4 mois après l’ouverture, comment s’en sort le Grin ?

À l’occasion de son inauguration, samedi 28 septembre, nous sommes retournés au café-librairie Le Grin pour faire le bilan des premiers mois d’activité, et revenir sur les projets en cours.

La fierté est perceptible dans la voix de l’équipe du Grin ; après quatre mois d’activité, le tiers-lieu installé dans les anciens locaux de la librairie jeunesse Papageno est officiellement inauguré, avec l’installation de son studio radio. Entre les tables et les rayonnages, la petite foule venue assister à l’occasion, qui comporte beaucoup d’officiels, doit parfois jouer des coudes pour goûter à l’excellent thé préparé spécialement.
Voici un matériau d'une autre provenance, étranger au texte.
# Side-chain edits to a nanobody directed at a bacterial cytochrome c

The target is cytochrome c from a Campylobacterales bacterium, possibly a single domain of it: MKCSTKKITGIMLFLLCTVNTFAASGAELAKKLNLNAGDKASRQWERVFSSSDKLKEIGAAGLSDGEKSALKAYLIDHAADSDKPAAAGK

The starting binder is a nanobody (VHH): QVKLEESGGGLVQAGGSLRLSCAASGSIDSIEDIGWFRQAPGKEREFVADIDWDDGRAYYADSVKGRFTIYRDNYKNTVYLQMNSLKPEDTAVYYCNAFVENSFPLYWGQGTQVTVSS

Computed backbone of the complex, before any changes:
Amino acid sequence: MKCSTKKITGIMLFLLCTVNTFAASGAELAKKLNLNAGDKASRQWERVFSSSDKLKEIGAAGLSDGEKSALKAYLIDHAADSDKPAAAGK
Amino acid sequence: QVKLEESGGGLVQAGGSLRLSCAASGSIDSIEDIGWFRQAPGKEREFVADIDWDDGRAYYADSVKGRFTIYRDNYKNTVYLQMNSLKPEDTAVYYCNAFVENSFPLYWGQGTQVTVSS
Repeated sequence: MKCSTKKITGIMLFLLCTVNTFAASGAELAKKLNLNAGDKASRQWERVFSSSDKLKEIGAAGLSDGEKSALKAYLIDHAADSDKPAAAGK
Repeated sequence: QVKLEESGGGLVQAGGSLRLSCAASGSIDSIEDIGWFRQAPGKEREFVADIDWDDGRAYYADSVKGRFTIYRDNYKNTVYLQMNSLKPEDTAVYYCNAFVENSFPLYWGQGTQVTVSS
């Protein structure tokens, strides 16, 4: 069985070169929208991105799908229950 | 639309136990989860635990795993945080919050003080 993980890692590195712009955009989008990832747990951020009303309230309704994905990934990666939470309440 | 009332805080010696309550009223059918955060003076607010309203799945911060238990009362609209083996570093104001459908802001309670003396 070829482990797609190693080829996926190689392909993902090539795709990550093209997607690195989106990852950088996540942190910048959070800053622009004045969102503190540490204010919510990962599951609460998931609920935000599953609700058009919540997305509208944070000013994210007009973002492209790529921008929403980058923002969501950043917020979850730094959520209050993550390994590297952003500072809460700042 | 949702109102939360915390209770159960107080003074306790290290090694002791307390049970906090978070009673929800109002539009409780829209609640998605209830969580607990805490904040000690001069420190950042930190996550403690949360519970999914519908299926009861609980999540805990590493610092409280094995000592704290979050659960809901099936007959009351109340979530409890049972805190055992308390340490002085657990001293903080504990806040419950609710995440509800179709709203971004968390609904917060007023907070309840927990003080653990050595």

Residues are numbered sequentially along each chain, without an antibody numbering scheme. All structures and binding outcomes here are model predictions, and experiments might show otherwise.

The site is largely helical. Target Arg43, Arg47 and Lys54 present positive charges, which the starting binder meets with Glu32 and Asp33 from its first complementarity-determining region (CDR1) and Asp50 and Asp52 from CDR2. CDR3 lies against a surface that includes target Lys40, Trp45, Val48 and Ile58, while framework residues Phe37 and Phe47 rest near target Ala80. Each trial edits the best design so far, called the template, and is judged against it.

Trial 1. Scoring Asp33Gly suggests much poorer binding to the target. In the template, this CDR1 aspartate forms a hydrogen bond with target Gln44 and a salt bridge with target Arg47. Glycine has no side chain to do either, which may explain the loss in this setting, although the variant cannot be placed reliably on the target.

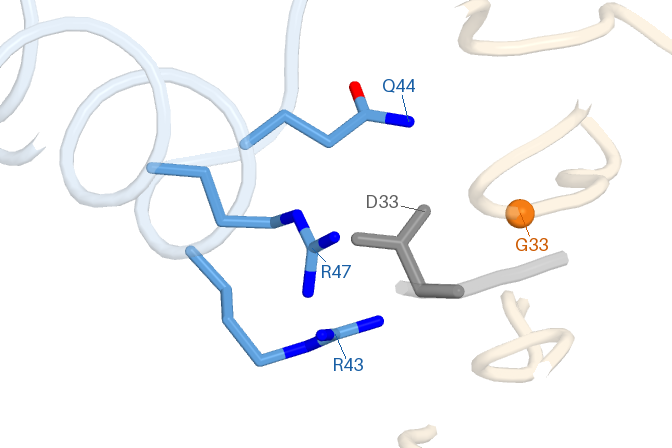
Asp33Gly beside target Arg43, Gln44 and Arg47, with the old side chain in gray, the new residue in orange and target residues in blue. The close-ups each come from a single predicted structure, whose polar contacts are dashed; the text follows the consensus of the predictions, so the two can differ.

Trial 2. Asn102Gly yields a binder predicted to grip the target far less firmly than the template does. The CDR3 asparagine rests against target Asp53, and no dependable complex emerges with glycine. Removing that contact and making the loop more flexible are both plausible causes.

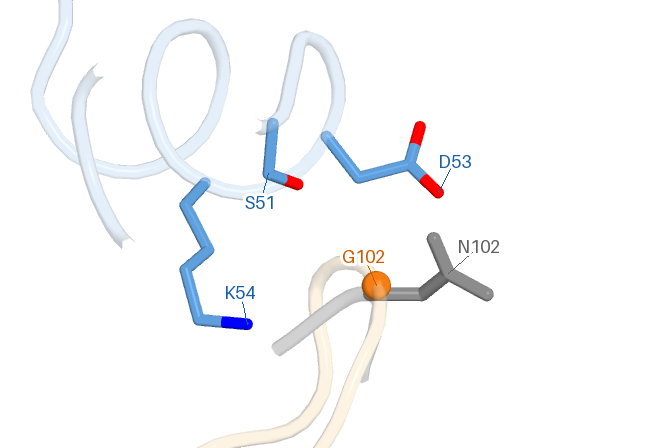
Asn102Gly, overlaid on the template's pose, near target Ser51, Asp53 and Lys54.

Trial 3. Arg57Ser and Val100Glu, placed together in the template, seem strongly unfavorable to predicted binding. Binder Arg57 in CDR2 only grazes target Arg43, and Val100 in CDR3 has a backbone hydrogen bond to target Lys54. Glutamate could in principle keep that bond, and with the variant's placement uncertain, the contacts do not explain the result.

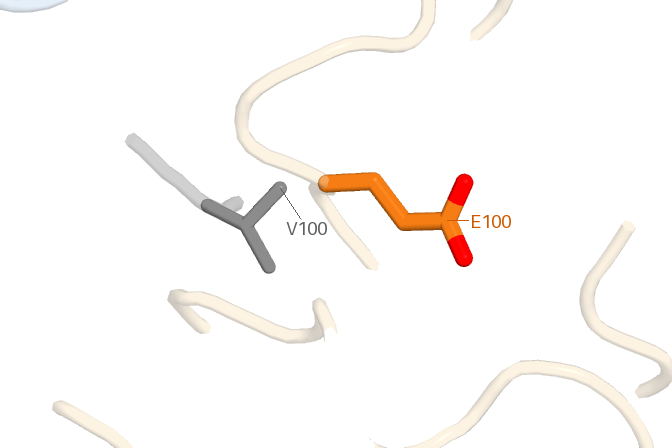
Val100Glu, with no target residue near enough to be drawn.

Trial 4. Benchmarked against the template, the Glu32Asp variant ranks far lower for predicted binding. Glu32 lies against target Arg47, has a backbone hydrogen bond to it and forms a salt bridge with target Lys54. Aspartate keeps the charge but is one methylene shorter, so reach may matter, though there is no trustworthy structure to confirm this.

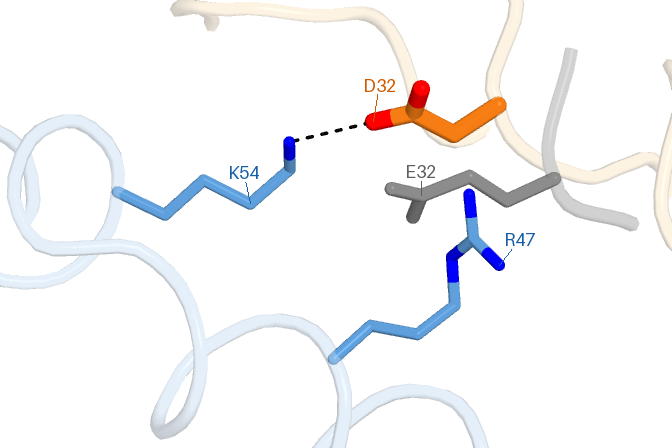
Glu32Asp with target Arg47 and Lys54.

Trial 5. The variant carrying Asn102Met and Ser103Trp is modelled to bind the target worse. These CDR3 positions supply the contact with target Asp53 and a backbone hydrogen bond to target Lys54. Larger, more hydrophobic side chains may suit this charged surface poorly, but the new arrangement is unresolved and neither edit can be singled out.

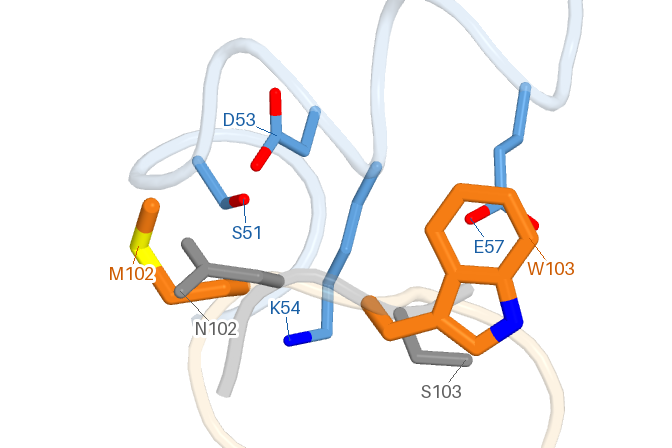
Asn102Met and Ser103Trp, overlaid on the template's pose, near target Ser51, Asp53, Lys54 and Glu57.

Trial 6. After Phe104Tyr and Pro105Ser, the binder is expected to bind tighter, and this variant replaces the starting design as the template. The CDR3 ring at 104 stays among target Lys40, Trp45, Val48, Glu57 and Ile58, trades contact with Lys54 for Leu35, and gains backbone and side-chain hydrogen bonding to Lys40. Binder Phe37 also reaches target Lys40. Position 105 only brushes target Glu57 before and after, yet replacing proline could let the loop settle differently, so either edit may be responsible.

Mais s’il s’agit bien d’une inauguration officielle, la librairie-café a déjà fait du chemin depuis son ouverture, au début du mois de juin. « On était un collectif de 7 personnes à lancer le projet. On compte aujourd’hui 260 adhérents ; plutôt pas mal pour un lancement ! » se réjouit Geoffrey, bénévole. « Il y a déjà eu pas mal d’améliorations depuis le début. Le studio radio ouvre aujourd’hui même, et la bibliothèque des Afriques, qui se trouve à l’étage, accueille le public depuis le 14 septembre. » Des nouveautés qui semblent réjouir le public, puisque le Grin affiche une fréquentation en hausse constante, notamment depuis l’installation de l’enseigne extérieure. « C’est vrai qu’avant ça, les gens n’osaient pas rentrer, ne savaient pas si c’était quelque chose d’ouvert au public. Aujourd’hui il n’y a plus ce problème, et le public est très divers : il y a des personnes seules, des familles, des groupes d’amis… S’ils viennent pour prendre un café, ils prennent le temps de regarder les livres, de feuilleter ce qu’on a. » Pari réussi, donc, pour ce lieu atypique qui fait le pari d’attirer toutes les générations pour un moment de partage.

Sur le plan des animations, l’agenda se remplit peu à peu : deux podcasts de membres de l’équipe sont désormais rattachés au Grin, des ateliers jeu de société en partenariat avec la Baraka Jeux sont lancés, et diverses collaborations ont vu le jour, que ce soit avec des bibliothèques, des magasins, des associations ou des artistes. C’est d’ailleurs l’axe d’amélioration principal du Grin pour ses prochains projets. « La principal travail va être sur le développement de la partie événementiel. », confirme Geoffrey. « Il y a beaucoup de choses qu’on veut faire. Beaucoup de possibilités s’ouvrent avec le studio d’enregistrement, mais pas seulement. On compte beaucoup sur les adhérents pour venir proposer leurs idées, qu’on aidera à réaliser. Le but est vraiment que tout soit fait de manière collaborative, et on ne se fixe aucune limite. » À terme, l’équipe du Grin espère développer suffisamment le projet pour atteindre 4 salariés.